American jazz musician (1951–2013)

Laurie Ann Frink (August 8, 1951, Pender, Nebraska – July 13, 2013, New York City) was an American jazz trumpeter who worked primarily in big band idioms.

Frink attended the University of Nebraska–Lincoln (1969-1972) and studied under Jimmy Maxwell (1972-1974). From 1978 to 1987 she played trumpet in the Mel Lewis Orchestra, and during the same period was a member of Gerry Mulligan's concert band. She worked with George Russell in 1980 and with the bands of Benny Goodman (1986) and Buck Clayton (1988). She began playing in Bob Mintzer's ensemble in 1984, playing with him until 1997. From 1992 until her death, she was a member of the Maria Schneider Orchestra. She also worked with John Hollenbeck, Darcy James Argue, and Ryan Truesdell.
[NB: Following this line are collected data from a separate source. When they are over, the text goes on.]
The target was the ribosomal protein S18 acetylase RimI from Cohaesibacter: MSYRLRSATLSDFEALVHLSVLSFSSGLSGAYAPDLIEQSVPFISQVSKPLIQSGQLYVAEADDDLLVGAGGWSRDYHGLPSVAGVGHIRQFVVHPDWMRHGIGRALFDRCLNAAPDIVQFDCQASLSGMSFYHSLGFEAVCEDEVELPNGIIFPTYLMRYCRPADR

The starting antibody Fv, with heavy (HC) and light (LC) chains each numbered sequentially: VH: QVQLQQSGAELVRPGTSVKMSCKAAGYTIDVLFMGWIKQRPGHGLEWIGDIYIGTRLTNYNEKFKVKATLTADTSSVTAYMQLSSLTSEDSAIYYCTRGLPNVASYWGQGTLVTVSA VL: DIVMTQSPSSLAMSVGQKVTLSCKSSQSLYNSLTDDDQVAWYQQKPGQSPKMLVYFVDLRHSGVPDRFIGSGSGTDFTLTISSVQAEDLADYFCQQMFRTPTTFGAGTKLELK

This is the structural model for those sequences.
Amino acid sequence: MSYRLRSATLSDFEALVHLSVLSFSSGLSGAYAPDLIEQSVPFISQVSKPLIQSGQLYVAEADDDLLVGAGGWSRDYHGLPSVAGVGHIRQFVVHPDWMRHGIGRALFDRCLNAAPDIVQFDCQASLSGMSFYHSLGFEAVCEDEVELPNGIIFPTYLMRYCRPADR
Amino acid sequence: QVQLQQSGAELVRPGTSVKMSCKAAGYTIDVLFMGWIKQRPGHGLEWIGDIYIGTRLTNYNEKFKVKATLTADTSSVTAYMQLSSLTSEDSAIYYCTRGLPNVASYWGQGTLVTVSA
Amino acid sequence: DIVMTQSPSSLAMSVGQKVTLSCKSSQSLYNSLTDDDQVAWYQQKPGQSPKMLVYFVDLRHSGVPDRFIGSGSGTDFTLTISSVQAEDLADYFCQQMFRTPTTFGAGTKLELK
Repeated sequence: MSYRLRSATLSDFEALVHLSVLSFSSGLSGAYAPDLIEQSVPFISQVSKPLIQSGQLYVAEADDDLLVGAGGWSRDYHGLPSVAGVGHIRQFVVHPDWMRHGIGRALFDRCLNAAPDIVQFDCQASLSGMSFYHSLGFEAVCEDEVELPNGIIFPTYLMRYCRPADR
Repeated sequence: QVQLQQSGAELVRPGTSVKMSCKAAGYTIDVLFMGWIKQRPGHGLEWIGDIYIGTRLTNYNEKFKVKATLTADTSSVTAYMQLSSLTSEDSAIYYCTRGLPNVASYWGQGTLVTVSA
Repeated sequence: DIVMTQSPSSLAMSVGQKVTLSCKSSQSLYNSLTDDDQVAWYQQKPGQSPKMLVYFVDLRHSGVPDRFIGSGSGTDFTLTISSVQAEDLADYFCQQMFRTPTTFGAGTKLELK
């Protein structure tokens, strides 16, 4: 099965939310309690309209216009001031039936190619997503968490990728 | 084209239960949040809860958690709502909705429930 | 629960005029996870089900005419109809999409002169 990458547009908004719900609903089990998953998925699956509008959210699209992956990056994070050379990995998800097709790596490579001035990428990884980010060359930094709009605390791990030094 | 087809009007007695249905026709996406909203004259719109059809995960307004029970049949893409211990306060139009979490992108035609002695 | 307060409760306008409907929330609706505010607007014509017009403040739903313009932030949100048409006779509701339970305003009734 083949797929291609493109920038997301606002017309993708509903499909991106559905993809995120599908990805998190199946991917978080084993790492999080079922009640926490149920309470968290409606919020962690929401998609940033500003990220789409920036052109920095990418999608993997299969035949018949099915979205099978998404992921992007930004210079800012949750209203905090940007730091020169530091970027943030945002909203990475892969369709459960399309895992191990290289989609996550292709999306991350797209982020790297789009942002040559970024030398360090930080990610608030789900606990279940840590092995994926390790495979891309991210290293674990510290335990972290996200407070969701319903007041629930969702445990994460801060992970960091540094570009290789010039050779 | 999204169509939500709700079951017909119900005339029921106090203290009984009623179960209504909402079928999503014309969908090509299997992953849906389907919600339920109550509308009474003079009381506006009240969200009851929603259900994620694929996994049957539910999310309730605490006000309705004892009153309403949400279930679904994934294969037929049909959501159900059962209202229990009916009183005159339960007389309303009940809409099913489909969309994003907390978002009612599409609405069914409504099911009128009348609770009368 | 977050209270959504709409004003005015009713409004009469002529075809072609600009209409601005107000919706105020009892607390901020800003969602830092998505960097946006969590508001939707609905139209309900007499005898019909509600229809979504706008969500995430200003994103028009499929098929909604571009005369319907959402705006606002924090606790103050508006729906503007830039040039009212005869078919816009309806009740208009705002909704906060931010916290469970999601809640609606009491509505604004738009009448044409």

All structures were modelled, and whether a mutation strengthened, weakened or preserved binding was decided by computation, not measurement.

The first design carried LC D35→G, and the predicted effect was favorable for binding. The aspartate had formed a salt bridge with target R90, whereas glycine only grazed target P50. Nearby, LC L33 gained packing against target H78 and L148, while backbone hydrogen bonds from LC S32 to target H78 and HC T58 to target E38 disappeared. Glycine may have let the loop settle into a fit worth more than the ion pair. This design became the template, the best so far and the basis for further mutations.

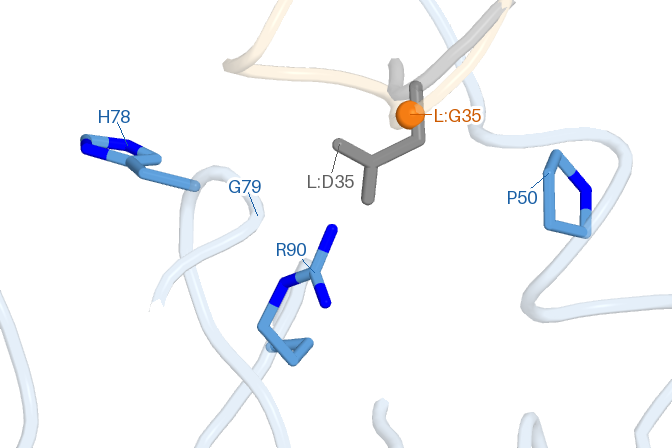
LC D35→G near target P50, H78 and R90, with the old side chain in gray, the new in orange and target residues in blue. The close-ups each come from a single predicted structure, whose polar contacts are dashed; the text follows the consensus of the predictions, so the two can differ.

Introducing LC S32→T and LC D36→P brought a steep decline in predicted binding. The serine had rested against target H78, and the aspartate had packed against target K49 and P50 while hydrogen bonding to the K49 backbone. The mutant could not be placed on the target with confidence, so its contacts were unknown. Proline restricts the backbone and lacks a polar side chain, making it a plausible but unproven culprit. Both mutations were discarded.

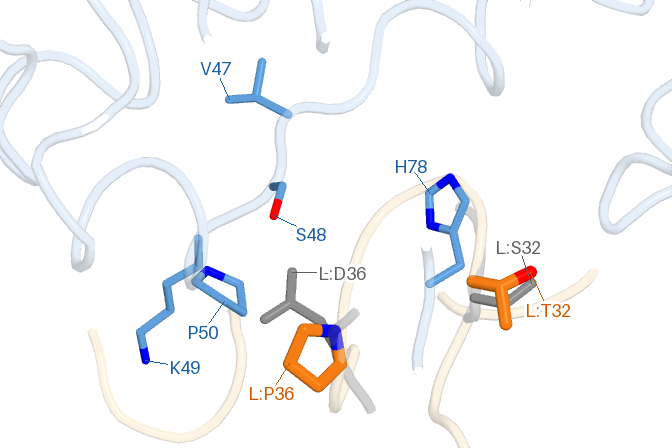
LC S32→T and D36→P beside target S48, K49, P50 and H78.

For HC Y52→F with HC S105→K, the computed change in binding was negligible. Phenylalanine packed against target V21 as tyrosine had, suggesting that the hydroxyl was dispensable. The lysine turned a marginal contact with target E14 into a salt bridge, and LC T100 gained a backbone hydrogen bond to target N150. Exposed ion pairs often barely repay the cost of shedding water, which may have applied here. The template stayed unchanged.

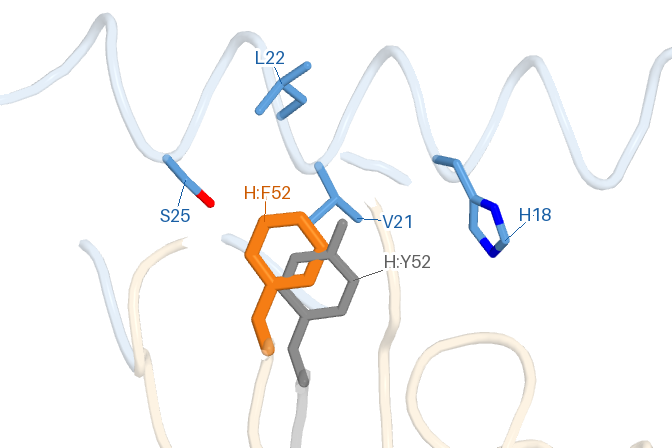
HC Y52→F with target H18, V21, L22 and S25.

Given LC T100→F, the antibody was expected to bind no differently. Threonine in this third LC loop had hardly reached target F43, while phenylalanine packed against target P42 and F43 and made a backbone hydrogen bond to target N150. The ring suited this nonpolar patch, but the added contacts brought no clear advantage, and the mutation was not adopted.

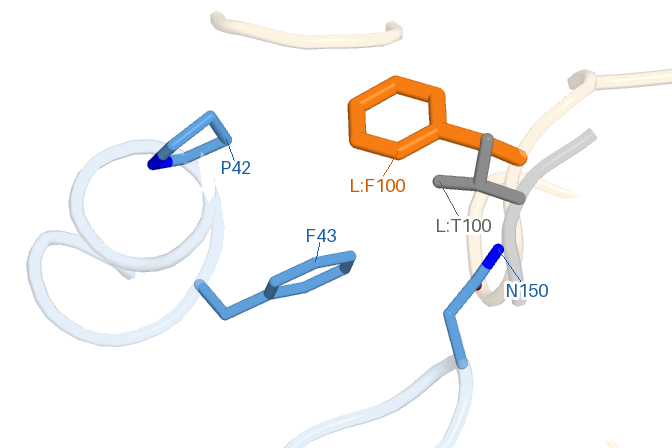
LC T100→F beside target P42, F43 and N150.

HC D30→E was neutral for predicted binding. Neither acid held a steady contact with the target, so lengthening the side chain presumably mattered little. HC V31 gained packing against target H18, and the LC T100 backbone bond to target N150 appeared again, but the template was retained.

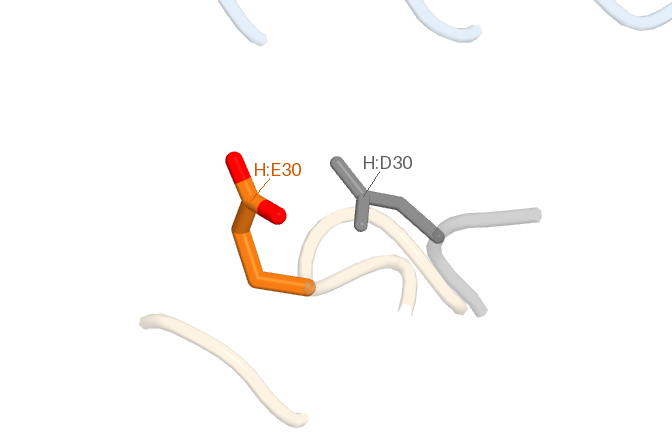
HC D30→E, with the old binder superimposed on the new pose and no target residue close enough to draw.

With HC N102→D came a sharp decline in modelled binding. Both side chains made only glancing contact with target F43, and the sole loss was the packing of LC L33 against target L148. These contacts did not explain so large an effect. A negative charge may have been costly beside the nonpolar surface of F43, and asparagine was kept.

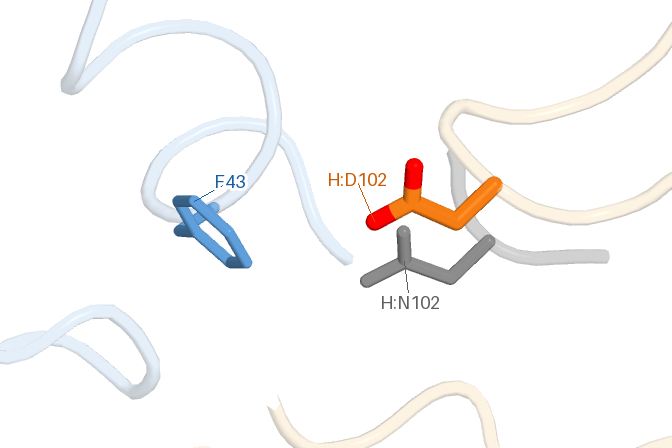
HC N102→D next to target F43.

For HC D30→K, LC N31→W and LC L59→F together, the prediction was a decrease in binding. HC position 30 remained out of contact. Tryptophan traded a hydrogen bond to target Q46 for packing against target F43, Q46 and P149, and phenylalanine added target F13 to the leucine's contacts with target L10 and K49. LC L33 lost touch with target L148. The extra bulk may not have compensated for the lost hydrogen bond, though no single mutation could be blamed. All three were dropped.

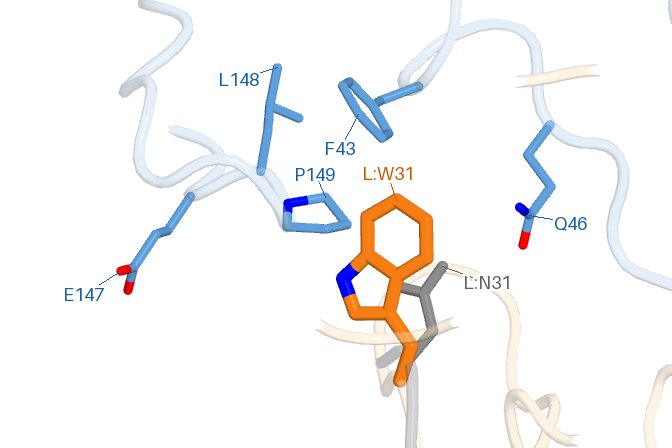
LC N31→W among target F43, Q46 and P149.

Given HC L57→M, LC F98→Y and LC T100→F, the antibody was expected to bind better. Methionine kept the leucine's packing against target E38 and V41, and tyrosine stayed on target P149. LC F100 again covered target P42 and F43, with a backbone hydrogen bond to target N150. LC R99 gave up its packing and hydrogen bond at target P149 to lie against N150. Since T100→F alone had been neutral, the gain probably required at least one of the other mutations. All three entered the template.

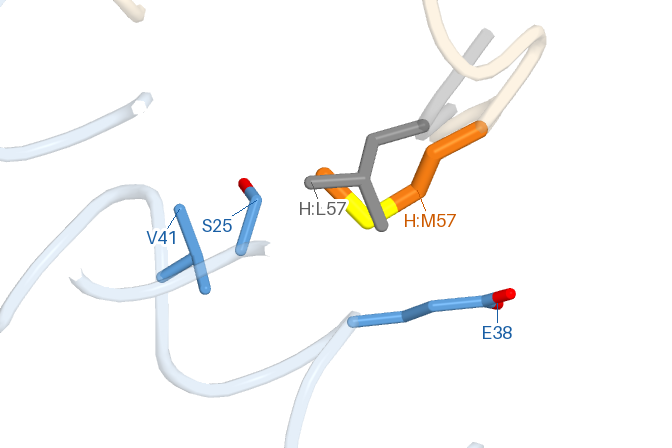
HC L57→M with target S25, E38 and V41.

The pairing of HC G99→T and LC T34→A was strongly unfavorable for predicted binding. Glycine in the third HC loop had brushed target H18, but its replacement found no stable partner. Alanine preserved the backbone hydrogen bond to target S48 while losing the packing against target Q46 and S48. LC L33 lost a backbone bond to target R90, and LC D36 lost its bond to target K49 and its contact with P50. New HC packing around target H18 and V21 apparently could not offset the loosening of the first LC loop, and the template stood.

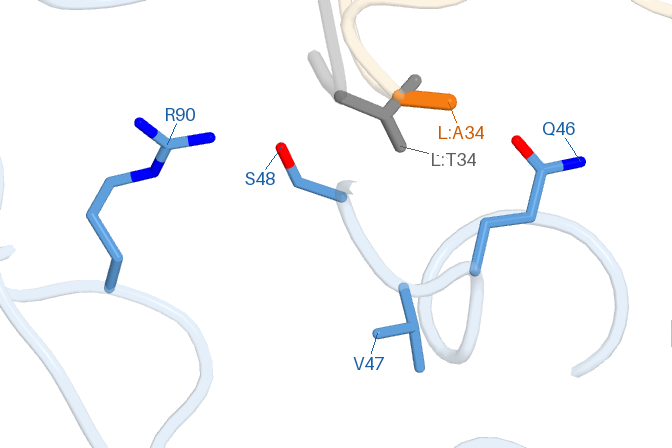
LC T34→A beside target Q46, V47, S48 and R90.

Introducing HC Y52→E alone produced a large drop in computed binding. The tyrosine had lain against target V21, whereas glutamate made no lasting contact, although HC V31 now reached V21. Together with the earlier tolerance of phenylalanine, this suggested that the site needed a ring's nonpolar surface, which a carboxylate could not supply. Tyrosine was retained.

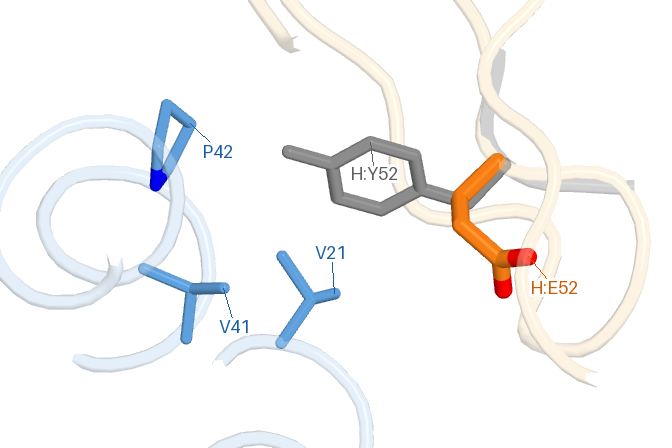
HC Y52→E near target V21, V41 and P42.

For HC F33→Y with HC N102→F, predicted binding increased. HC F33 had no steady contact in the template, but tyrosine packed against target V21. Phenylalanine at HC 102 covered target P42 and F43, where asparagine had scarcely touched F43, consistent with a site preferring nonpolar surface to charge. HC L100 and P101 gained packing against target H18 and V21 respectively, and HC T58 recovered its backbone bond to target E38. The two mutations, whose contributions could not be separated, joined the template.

Frink was credited as a jazz educator and counselor. She taught extensively in New York, including at the Manhattan School of Music, the New School for Social Research, Westchester Conservatory, and SUNY-Purchase. With John McNeil, she published the trumpet instruction book Flexus: Trumpet Calisthenics for the Modern Improviser in 2003.

Frink died of cancer of the bile duct in 2013 at the age of 61. "A Potter's Song" on the Maria Schneider Orchestra's album The Thompson Fields was dedicated to her memory.